L’accent mis sur la désinformation

Plutôt que de pointer du doigt ses partenaires clés, la réponse européenne s’est largement concentrée sur le rôle des passeurs et l’impact potentiel de la désinformation sur les réseaux sociaux, qui aurait amplifié les messages des réseaux criminels.

Cette approche concorde avec le discours de Rabat. Rachid Khalfi, porte-parole du ministère de l’Intérieur marocain, a imputé la responsabilité à « l’exploitation de l’espace numérique », qui aurait créé l’illusion d’une entrée facile et sans conséquences légales en Europe via Ceuta.

Le Maroc a également mis en cause la décision de justice espagnole qui a alimenté ces spéculations, arguant que Madrid aurait dû anticiper de telles répercussions.

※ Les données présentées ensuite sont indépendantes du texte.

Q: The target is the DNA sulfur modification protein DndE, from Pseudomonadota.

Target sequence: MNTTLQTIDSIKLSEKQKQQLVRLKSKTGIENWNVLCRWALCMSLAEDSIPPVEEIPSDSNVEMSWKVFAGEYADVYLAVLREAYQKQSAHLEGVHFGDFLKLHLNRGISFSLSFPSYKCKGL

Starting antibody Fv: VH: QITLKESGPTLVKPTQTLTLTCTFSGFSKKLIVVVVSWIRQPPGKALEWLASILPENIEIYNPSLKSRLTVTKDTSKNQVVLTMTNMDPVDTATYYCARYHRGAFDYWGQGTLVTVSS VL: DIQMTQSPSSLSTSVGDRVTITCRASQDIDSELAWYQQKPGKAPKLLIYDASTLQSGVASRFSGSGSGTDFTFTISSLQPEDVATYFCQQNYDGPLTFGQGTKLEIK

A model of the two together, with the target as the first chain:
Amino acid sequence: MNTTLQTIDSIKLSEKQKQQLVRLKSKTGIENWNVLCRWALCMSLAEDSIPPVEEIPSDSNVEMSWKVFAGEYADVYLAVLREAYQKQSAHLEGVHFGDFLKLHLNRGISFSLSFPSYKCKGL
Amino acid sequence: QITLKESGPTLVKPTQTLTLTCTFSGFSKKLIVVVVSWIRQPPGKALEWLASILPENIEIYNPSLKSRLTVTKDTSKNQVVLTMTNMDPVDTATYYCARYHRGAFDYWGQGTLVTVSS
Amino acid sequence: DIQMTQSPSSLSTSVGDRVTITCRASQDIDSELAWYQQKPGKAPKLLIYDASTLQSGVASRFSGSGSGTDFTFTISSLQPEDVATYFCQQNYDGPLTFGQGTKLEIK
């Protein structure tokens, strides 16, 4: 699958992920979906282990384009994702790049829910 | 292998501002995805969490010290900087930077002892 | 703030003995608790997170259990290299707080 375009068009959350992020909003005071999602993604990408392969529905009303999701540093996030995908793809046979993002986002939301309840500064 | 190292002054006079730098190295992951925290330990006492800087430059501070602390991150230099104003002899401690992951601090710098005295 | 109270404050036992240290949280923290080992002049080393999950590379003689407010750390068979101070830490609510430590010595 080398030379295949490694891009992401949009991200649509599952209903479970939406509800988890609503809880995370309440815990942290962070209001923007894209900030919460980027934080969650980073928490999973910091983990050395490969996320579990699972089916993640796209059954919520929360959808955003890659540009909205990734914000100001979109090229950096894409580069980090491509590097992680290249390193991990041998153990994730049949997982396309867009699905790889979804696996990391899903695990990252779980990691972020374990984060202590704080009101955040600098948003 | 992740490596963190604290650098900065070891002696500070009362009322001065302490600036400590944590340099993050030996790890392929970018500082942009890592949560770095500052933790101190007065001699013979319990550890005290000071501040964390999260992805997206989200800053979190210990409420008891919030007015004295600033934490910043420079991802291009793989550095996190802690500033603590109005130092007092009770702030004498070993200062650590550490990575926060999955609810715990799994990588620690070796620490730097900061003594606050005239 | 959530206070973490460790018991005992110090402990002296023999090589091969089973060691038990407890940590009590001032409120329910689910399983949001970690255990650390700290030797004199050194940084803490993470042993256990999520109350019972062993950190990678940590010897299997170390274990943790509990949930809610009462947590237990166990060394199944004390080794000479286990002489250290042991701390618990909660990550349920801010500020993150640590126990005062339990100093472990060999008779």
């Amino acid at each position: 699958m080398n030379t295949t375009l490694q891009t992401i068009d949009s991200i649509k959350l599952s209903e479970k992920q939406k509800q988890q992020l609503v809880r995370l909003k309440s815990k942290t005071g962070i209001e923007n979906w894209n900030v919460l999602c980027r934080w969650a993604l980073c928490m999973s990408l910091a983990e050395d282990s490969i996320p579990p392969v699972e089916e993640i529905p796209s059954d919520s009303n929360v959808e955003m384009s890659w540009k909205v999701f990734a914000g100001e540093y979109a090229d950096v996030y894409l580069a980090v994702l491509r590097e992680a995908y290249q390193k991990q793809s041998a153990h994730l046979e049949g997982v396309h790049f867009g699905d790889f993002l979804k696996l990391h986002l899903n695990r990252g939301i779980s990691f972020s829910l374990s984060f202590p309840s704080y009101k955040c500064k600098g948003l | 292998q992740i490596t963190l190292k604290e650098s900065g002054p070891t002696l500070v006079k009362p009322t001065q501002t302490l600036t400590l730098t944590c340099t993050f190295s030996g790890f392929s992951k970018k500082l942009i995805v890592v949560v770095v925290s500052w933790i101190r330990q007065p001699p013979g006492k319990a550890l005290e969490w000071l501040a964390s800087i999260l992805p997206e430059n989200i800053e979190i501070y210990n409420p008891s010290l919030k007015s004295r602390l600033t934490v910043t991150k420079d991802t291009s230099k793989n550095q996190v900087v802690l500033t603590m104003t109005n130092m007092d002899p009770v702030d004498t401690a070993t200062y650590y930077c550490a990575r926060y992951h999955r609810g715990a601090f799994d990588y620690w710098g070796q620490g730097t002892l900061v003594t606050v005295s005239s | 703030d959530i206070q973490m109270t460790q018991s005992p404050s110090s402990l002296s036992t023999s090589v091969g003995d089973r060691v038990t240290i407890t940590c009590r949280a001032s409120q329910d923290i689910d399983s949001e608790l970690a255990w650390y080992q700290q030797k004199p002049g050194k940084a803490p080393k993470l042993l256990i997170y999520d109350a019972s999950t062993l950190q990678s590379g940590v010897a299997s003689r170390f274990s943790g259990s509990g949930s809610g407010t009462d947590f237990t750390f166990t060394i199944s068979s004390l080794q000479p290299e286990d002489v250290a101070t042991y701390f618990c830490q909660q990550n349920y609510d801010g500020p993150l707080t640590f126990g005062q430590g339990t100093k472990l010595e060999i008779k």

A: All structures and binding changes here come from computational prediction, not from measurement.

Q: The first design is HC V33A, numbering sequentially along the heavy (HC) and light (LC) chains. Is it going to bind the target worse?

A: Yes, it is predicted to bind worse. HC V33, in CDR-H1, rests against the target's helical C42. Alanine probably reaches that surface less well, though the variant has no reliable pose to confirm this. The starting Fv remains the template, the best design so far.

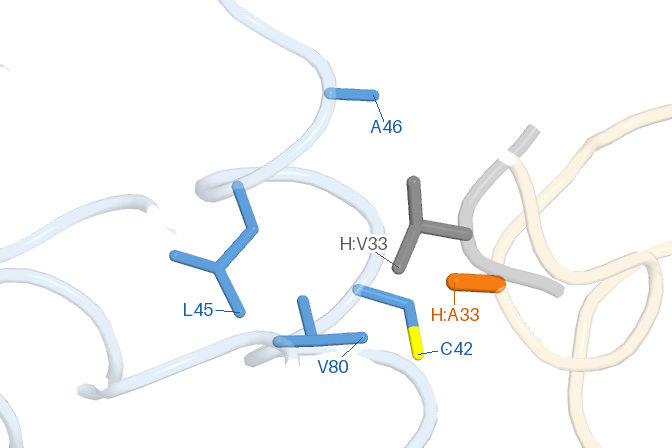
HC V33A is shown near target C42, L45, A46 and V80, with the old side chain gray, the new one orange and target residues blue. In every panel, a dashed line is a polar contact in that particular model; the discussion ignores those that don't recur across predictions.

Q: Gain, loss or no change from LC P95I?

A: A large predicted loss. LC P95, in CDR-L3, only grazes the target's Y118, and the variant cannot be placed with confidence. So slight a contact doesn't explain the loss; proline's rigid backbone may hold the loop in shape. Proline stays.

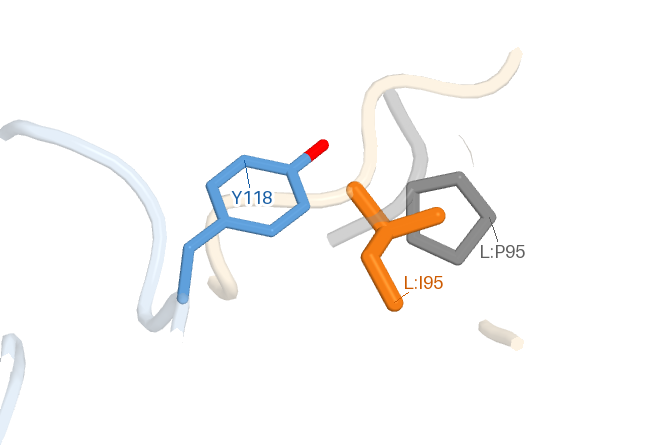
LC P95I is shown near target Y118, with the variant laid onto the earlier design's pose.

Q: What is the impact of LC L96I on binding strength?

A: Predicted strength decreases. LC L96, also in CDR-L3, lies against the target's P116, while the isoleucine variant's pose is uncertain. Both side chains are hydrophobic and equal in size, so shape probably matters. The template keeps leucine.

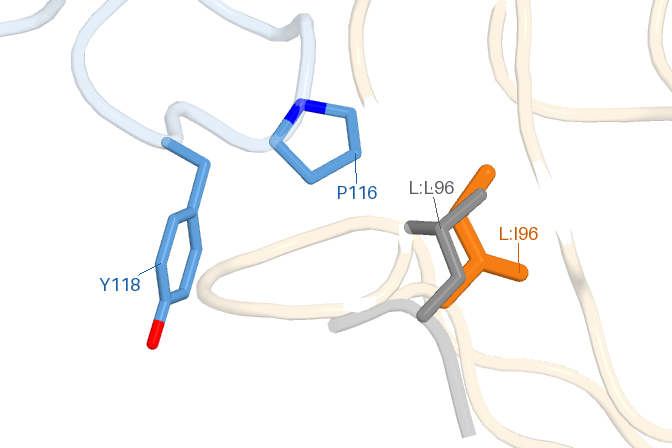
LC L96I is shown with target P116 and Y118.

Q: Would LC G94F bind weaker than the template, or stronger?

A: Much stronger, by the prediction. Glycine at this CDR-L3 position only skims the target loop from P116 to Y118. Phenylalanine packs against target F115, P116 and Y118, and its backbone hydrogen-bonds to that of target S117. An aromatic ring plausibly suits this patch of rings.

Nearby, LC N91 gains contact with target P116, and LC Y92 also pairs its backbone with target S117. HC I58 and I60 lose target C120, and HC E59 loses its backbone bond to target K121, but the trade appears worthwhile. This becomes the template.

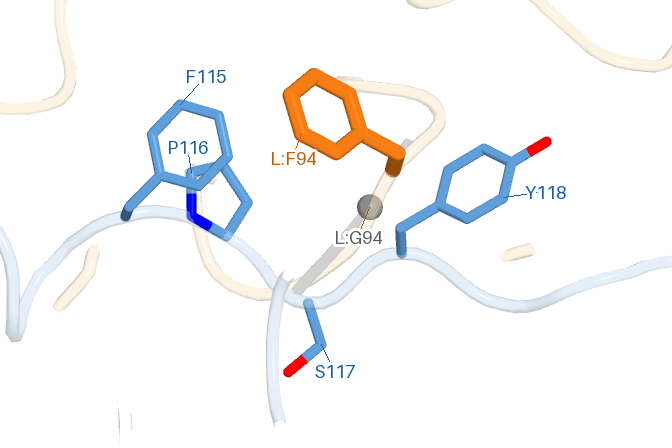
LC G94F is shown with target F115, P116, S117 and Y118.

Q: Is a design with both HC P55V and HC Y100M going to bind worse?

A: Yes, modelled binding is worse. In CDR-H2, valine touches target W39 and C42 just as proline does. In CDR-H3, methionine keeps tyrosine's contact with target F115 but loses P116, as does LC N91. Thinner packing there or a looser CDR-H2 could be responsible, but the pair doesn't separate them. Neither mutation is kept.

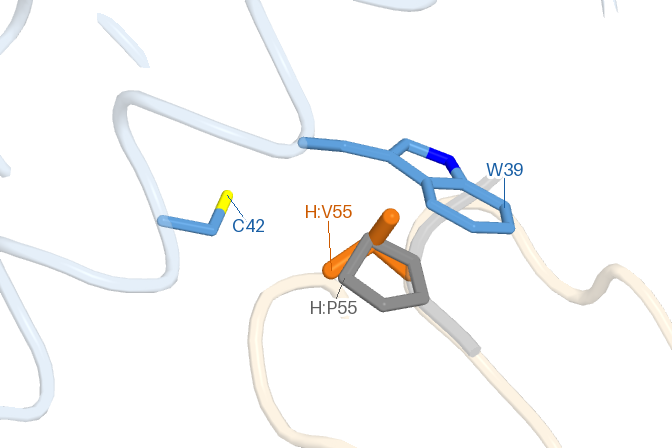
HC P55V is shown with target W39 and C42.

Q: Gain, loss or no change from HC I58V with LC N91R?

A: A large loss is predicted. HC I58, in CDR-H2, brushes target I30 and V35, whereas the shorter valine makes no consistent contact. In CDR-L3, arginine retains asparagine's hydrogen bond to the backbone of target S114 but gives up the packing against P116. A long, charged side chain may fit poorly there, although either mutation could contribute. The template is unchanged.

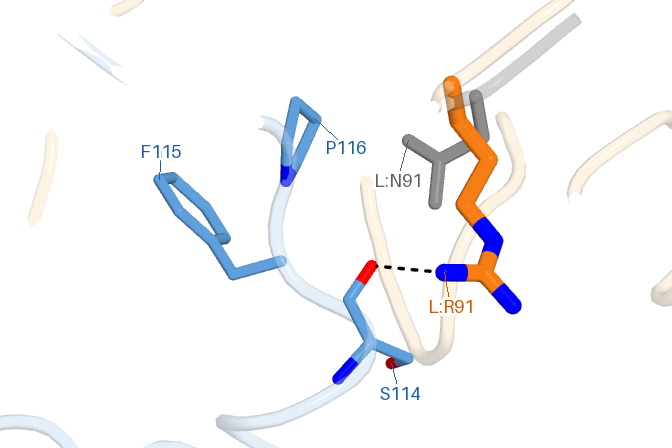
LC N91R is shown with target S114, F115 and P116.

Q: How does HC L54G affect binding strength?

Magnus Brunner, commissaire européen chargé des migrations, a confirmé qu’Europol, l’agence de l’UE pour le soutien aux forces de l’ordre nationales, enquêtait sur d’éventuelles campagnes de désinformation liées à la crise. Les ambassadeurs et ministres de l’UE ont d’ailleurs souligné cette semaine la nécessité d’un meilleur partage des renseignements concernant la désinformation.

Parallèlement, le Service européen pour l’action extérieure a entamé des vérifications pour déterminer si des acteurs russes ont cherché à exploiter les événements sur les réseaux sociaux à des fins politiques. Frontex, l’agence européenne des frontières, envisage également d’élargir ses compétences pour inclure la surveillance de la désinformation sur les réseaux sociaux, dans le cadre d’une prochaine révision menée par la Commission européenne.

Cependant, il est important de noter qu’à ce jour, aucune étude ou enquête indépendante n’a clairement établi l’existence d’une campagne coordonnée avant les événements de la semaine dernière.